Despite what you have to tell him, I hope you have a good time with your son tonight. Be sure he knows when you are planning on telling his brother, so he doesn’t slip up.

Good luck today. If you haven’t spoken with the nurse yet, write down everything you want to ask. And write down anything that seems important. You will have a lot to take in. (((loopylin)))

Good Luck Loopylin - it’s not easy telling anyone this news but it really is better to tell your sons before they find out another way.

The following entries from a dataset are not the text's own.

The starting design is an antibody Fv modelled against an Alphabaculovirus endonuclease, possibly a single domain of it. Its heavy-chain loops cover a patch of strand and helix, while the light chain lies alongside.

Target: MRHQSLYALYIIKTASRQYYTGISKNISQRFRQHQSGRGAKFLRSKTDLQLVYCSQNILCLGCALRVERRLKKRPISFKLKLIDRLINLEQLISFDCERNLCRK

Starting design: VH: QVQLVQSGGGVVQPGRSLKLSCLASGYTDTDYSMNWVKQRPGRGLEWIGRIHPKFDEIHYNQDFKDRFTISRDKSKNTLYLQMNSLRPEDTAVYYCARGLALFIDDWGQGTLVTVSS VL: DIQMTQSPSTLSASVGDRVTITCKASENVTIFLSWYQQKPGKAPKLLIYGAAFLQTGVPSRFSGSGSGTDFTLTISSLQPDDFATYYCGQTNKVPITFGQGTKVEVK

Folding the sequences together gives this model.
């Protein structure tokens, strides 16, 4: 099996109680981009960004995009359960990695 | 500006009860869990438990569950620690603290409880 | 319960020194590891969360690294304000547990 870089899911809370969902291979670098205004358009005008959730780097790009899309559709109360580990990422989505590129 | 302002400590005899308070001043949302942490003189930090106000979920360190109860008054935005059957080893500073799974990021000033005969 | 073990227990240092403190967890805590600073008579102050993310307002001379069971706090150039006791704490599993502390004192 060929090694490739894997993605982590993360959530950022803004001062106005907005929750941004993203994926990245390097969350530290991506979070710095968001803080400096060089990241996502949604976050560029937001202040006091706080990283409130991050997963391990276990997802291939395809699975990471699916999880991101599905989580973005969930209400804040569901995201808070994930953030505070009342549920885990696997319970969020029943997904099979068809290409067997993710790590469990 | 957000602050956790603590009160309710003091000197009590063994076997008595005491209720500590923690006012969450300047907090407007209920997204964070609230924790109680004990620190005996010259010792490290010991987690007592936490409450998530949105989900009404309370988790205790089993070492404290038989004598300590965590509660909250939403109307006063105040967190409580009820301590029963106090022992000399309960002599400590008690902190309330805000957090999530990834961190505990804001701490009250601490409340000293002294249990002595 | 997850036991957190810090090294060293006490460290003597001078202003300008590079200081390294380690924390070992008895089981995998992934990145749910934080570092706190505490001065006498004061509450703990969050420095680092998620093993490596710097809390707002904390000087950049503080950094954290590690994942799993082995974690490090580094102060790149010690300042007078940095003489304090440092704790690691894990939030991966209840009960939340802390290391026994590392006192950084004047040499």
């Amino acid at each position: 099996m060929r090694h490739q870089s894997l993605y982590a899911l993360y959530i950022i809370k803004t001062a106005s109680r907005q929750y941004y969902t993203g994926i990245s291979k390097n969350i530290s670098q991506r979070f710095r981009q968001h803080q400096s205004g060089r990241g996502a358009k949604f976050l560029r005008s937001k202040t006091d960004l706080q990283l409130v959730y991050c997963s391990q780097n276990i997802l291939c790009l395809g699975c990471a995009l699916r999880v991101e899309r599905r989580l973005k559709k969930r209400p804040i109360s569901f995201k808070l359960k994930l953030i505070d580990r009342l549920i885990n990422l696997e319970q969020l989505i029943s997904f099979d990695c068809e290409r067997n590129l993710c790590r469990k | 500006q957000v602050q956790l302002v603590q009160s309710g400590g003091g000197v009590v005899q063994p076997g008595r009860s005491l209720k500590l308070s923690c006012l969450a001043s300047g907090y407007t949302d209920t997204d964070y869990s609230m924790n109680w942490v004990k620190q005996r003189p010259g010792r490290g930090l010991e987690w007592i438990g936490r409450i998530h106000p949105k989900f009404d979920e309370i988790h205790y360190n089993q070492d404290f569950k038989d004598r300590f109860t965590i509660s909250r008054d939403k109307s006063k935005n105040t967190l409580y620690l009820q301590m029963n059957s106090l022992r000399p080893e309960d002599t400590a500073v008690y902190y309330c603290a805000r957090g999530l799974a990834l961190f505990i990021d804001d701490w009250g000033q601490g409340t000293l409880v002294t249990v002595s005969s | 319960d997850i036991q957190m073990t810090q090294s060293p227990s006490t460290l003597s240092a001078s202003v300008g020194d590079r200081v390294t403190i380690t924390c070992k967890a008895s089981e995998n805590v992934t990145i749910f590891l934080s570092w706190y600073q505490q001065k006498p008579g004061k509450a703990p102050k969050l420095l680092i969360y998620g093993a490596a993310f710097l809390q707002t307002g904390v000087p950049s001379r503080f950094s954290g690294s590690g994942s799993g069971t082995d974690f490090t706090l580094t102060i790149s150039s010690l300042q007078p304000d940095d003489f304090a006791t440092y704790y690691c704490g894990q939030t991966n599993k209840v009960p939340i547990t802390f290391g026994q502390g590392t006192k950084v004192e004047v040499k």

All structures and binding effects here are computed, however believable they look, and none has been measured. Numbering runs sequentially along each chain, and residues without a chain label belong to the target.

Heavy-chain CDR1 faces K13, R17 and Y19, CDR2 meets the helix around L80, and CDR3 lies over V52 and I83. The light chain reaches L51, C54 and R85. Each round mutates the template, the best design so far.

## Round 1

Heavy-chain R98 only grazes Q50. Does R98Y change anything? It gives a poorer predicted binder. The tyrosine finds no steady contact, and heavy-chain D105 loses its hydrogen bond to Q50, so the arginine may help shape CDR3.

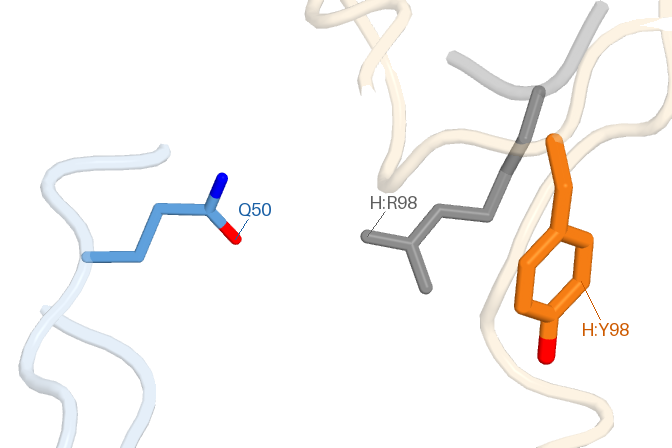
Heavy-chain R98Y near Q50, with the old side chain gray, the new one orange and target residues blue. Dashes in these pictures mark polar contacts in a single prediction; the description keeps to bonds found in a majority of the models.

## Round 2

With luck your lumpectomy could be the end of the story. It does happen. But if there is further treatment needed this site is full of people who have been in the same position and are ready to offer help and support.

Best wishes
MaddyW xxxx

Hi Loopylin

As a daughter of a newly diagnosed mother with breat cancer. I am glad she told me, them it is not a burden just for you/her. It can be a shared problem and a shared support system has got to help. I wish you all the best with your treatment, hope my mom is as strong as you sound.

Good luck, luv Jools x

If you have a lumpectomy the treatment will always involve radiotherapy as well - otherwise cancerous cells are more likely to come back in the breast

Mole

Sorry - forgot about the radiotherapy - strange, as I’ve got to have it shortly !!!

I think I was trying to be reassuring about the prospect of further surgery - it may not happen.

Good Luck
Maddy xxxxx

It is always difficult to tellthose you love news that will upset or shock them. When I was dxnd first time I told my daughter first a she was due home from uni that day, and went to visit my son at his uni to tell him. At first they were upset and shocked but they have been very supportive.

As for Uni you need to get your son to let his uni know and they understand if he needs to go home to visit and check on you and will take this into consideration if anything is missed.

Take care.

Treakle xx

Hi everybody,

Thankyou somuch for your advice. I am feeling so much better now as I have told both boys, who have been sensible and mature about the whole thing , though the shock was obvious. I took the nurse’s advice and told them the basics and then asked them if they had any questions. Then I left them with the option that if they think of questions in the future they should ask me and I will do my best to find out for them from the nurse. That way I have avoided overloading them with ’ scary stuff’ which does not apply to my case at the moment. Jools thankyou for thinking that I sound brave, I 'm just the same quivering mess as everybody else but i’ve just realised that I have no choice but to get on with it as I 'm in excellent hands, professional, family and friends, just like your mum. Love lin xx

Hi Lin,
good to know you got what, for so many of us, is the hardest part over. One thing I did for my daughters (I forgot before, sorry) was I ordered them the relevant booklets on my type of cancer and one for family/ oh’s etc. They were both very grateful for that.
all the best for your surgery
Ruth
x

Children really are amazing with what they deal with… I had to tell both my classes of 10-11 year olds that I would be in less often at school. I was completely dreading it, having spent the last 2 years with them and knowing the emotional problems that some have (including one whose dad has terminal brain tumour). The school nurse came in with me and explained the situation. They asked really sensible questions (like what would happen to my hair, and how long it would be before I was better) and didn’t get upset as I thought they would. One boy made me laugh and said “Oh but miss, you were dancing earlier so you can’t be THAT poorly - are you sure you’re ill?!”. And of course, most of the boys got the giggles because I said the words “breast” and “boob”.